We also get to see a lot more of the adults in the Liars’ lives. What was it like to get to see the story evolve more with that generation of characters?
Lockhart: So, I feel like everybody who got obsessed with those three ladies in The White Lotus [Season 3] are going to be all the more obsessed with the three [Sinclair] sisters. They’re complicated, messy, beautifully acted. Candice King [Bess Sinclair], who was in The Vampire Diaries, which Julie Plec showran — she came in and auditioned for us, despite having worked for Julie for eight years. When she came in, she did a scene that is in the pilot where she’s upset about her husband not showing up and she smokes a cigarette [Laughs] and she did it so exquisitely, I still have it in my head. She was just undeniably perfect for Bess.
And then we have two other powerhouse actresses: [Masters of Sex star] Caitlin Fitzgerald [as Penny Sinclair] and [True Detective‘s] Mamie Gummer [Carrie Sinclair]. They run around in the most amazing clothes, and they are funny with each other, and they fight with each other, and they are up to all kinds of entitled sisterly shenanigans. I think it’s a really good time.
The book is known for having a very big twist at the end. Can you say if we get the same twist onscreen that we do in the book?

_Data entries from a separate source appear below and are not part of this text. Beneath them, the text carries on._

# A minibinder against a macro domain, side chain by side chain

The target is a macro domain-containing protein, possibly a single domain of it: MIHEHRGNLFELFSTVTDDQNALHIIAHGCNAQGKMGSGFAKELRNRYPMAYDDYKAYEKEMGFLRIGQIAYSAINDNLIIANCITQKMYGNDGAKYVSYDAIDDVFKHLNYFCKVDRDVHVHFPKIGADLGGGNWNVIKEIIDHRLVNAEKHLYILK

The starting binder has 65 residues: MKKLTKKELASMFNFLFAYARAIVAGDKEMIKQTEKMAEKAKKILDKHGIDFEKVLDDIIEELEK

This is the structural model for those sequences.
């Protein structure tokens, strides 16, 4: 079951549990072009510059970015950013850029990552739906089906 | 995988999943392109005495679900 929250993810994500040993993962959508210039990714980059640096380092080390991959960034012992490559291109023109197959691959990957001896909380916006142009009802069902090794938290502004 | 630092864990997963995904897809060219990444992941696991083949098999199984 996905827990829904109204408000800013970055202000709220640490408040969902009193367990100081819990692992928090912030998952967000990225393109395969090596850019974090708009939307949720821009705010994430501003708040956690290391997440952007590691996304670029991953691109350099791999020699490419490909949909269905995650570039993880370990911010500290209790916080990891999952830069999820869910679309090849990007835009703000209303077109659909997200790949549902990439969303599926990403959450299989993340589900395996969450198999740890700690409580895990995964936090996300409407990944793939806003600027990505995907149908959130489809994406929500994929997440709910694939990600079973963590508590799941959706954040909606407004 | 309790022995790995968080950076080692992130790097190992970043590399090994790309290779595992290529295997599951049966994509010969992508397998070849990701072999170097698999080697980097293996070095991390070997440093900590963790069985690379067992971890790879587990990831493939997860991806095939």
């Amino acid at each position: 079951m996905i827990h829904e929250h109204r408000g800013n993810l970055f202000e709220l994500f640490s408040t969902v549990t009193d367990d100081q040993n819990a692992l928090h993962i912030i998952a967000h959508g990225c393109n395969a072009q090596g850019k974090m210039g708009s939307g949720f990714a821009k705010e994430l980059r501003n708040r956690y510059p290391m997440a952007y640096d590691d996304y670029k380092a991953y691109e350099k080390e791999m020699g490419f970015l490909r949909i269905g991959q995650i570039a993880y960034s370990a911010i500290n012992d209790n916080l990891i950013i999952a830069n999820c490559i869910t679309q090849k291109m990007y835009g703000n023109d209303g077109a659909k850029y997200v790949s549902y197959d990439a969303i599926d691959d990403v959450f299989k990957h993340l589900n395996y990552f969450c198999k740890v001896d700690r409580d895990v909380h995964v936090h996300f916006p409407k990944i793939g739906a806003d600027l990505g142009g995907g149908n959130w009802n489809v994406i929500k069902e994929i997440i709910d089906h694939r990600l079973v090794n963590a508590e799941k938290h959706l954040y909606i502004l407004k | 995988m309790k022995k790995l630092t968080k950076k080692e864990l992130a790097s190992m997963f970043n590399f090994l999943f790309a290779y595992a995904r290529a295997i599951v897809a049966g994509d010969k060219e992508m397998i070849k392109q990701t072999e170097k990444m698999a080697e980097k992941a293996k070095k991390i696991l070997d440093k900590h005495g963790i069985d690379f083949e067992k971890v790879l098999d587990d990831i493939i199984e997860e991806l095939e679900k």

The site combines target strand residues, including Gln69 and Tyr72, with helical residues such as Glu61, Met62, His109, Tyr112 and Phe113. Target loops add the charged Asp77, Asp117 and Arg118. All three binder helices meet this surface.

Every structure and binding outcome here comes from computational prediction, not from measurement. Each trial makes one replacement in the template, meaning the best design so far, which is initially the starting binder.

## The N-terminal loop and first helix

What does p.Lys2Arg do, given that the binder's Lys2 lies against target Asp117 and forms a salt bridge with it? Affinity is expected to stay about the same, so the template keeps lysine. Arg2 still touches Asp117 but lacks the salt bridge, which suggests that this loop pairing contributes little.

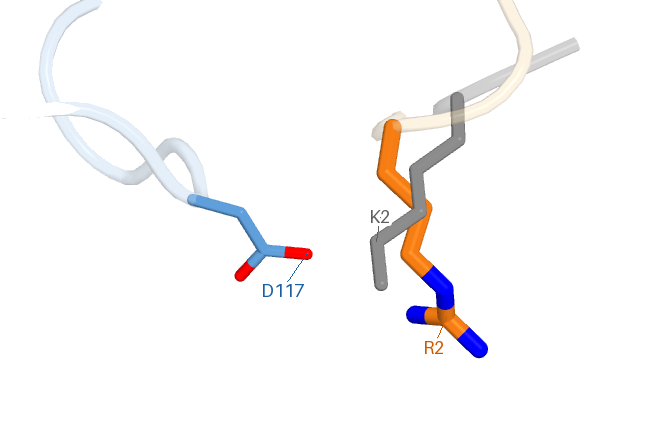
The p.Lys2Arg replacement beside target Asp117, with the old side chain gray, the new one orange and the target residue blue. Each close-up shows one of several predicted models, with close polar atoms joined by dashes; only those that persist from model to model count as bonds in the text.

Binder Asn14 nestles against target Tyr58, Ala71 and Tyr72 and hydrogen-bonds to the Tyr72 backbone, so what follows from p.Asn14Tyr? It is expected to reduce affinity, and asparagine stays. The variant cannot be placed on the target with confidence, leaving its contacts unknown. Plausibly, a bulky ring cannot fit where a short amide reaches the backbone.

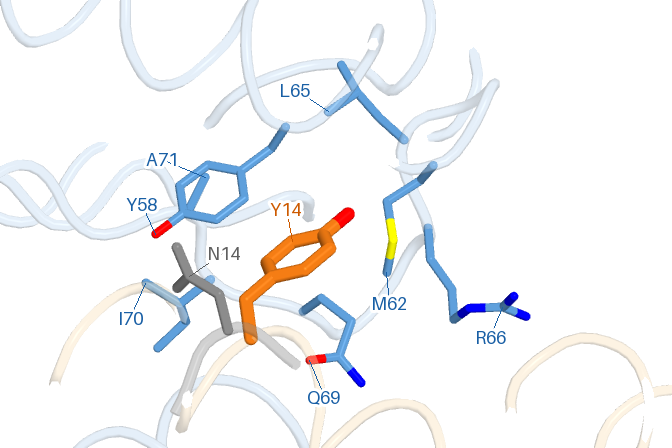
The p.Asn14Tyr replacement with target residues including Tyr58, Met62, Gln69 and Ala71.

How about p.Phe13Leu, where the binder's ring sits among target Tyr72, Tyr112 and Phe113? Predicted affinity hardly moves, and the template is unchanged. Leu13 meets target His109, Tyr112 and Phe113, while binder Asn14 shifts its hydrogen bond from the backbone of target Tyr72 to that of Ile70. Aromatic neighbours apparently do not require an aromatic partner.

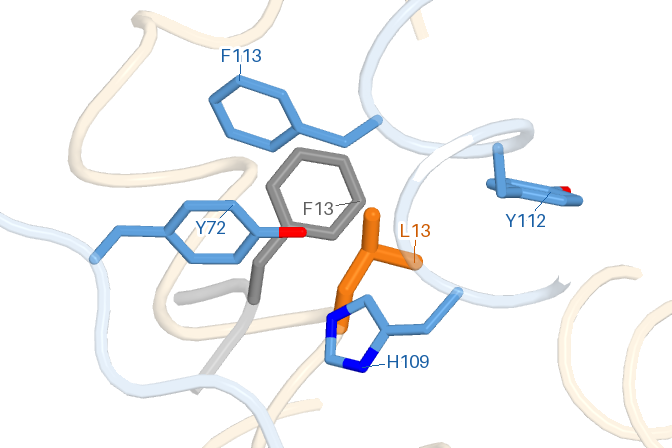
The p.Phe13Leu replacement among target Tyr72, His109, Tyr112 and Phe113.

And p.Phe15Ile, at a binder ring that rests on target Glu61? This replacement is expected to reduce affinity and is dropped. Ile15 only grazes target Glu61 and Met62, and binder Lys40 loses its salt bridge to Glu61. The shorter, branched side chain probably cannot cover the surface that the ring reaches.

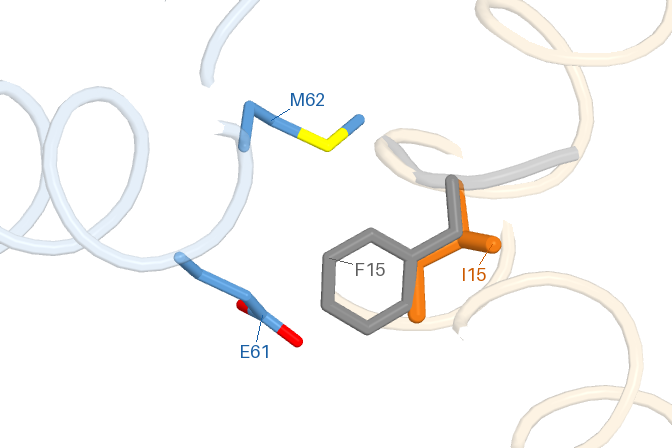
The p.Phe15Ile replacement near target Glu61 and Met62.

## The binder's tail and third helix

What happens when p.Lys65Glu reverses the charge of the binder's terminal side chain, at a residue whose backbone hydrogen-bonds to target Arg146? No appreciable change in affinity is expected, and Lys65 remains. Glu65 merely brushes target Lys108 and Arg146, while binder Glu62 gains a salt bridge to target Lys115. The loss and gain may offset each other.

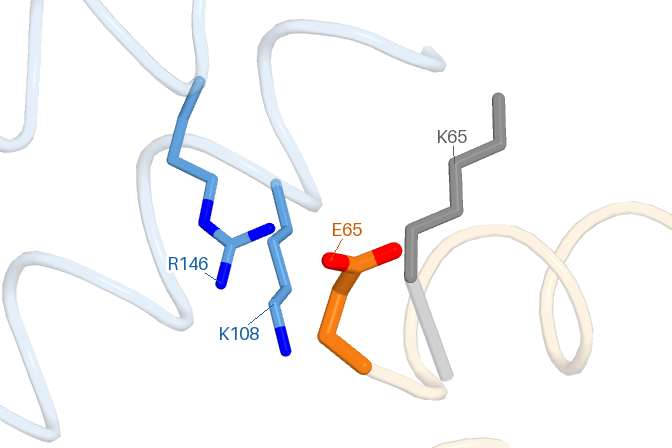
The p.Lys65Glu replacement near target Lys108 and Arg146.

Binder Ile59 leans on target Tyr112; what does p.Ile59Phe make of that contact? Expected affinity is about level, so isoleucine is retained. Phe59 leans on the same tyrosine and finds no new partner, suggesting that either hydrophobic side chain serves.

Lockhart: Yeah, I can say that it is the same. A TV show is always different from a novel because it is fleshed out, there are visuals, but the book is the bone structure of the show.
There are a lot of connections between We Were Liars and some classic literature, particularly Wuthering Heights by Emily Brontë. I noticed that you’ve said before that that wasn’t an entirely intentional connection, but it came along later in your writing process with the original novel. Can you talk about what that discovery was like for you?
Lockhart: Well, I have a PhD in the 19th-century British novel, so 19th-century novels are always wedging their way into my books both intentionally and unintentionally. [Laughs] Wuthering Heights is a story about an outsider boy who comes into a wealthy, elite family that looks down upon him, and yet kind of adopts him as one of their own. He falls in love with the girl and the family, and that creates a giant fissure in the family setup. And that is also the story of Gat and Cadence. When Gat and Cadence fall in love, all of the cracks in the Sinclair family facade become visible.
But it’s also like [William Shakespeare’s] King Lear. It’s also a thousand fairytales. I think readers will see echoes of those things throughout the TV show as well. The showrunners did not shrink away from the literary references and from trying to create a show that was deep and resonant.
You also released a prequel novel, Family of Liars, in 2022, and you have We Fell Apart coming out on November 4, 2025. What is the connection to the Sinclair family for We Fell Apart? What can you tease for fans of the Liars universe aside from the fact that they absolutely must read/watch We Were Liars first?
Lockhart: We Fell Apart is a standalone story in the same universe. And in that standalone story, there are many secrets of the Sinclair family that get revealed.